## INSTRUCTIONS FOR THE TASK
Exactly and only the lines from the one with "E56 only brushes" through the last line of the records need to be set down; please skip the pictures.

BEGIN DATA FOR THIS EXERCISE

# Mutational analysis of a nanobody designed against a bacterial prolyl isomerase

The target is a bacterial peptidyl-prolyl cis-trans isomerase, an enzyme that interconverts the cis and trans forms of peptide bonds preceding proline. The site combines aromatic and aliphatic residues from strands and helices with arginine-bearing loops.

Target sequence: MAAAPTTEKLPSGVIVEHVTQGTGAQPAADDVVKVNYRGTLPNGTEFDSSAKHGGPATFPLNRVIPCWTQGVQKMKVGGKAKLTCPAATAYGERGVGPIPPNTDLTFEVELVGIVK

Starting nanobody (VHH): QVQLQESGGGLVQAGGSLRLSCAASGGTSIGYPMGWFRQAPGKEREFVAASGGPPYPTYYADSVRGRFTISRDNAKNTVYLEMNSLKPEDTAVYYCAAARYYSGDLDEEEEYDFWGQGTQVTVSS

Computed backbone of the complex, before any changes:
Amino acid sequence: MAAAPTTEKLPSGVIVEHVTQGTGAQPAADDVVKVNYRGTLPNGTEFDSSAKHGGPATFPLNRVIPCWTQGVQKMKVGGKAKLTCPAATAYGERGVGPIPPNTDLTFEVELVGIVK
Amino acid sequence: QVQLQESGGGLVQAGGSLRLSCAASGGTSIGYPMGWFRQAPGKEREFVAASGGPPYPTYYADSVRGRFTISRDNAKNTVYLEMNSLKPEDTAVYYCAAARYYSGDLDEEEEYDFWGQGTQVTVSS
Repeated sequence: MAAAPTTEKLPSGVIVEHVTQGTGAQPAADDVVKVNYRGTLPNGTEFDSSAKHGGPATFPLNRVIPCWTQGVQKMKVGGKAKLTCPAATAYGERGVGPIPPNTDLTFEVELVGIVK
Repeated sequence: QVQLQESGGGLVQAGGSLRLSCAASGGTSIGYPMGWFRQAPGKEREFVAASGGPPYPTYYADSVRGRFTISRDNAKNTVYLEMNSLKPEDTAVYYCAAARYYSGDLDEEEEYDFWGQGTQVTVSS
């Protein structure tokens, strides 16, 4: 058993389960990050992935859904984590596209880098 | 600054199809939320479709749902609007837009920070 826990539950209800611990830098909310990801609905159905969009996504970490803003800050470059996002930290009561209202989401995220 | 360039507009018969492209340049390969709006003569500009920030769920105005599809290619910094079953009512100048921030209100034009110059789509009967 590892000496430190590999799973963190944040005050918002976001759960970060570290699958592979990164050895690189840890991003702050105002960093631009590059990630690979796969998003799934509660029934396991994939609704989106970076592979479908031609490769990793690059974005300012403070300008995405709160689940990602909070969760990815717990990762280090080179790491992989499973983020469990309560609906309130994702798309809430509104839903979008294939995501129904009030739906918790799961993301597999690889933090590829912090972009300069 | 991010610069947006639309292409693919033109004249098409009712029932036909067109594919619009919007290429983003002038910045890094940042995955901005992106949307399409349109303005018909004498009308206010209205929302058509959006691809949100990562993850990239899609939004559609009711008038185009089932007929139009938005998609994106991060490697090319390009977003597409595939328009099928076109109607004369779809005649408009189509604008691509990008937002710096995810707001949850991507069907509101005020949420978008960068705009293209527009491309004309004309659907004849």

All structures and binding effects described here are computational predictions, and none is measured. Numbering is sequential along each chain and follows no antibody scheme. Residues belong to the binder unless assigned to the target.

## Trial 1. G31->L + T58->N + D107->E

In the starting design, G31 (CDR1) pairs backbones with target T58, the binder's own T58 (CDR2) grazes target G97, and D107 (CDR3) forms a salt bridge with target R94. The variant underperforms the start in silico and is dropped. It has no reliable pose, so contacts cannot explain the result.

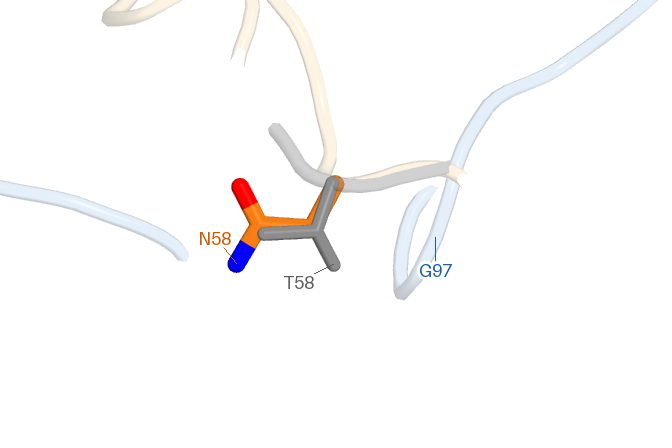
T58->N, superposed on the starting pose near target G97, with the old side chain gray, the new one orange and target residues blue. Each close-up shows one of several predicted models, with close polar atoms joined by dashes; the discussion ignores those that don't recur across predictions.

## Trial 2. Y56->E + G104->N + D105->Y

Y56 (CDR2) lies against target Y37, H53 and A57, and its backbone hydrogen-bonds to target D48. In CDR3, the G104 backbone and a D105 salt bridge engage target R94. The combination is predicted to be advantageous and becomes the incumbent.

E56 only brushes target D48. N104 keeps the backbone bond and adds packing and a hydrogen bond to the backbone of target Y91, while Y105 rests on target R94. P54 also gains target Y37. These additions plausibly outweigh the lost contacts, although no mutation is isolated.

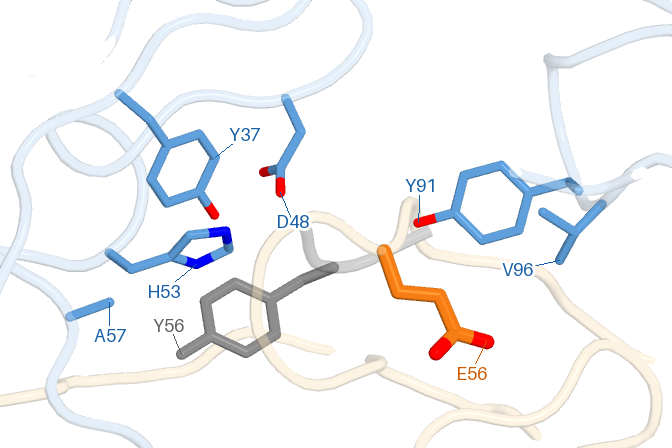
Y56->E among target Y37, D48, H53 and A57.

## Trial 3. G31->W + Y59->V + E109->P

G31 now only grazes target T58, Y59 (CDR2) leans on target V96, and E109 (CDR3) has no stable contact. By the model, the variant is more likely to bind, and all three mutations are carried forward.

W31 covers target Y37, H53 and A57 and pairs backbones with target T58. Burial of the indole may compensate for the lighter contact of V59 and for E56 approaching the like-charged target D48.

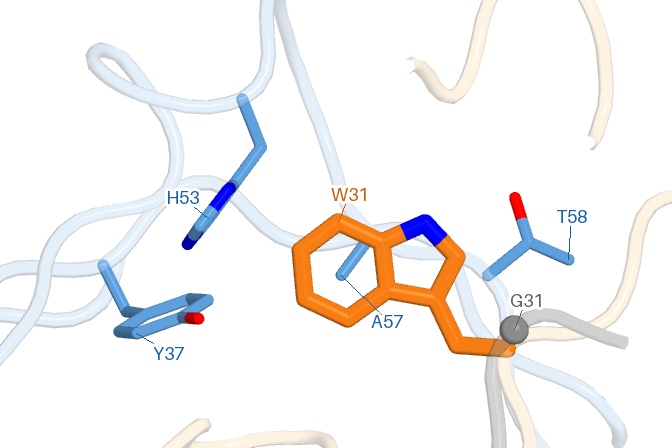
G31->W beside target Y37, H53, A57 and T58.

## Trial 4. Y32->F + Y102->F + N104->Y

END DATA FOR THIS EXERCISE

## RESPONSE FOR THIS EXERCISE
E56 only brushes target D48. N104 keeps the backbone bond and adds packing and a hydrogen bond to the backbone of target Y91, while Y105 rests on target R94. P54 also gains target Y37. These additions plausibly outweigh the lost contacts, although no mutation is isolated.

Y56->E among target Y37, D48, H53 and A57.

## Trial 3. G31->W + Y59->V + E109->P

G31 now only grazes target T58, Y59 (CDR2) leans on target V96, and E109 (CDR3) has no stable contact. By the model, the variant is more likely to bind, and all three mutations are carried forward.

W31 covers target Y37, H53 and A57 and pairs backbones with target T58. Burial of the indole may compensate for the lighter contact of V59 and for E56 approaching the like-charged target D48.

G31->W beside target Y37, H53, A57 and T58.

## Trial 4. Y32->F + Y102->F + N104->Y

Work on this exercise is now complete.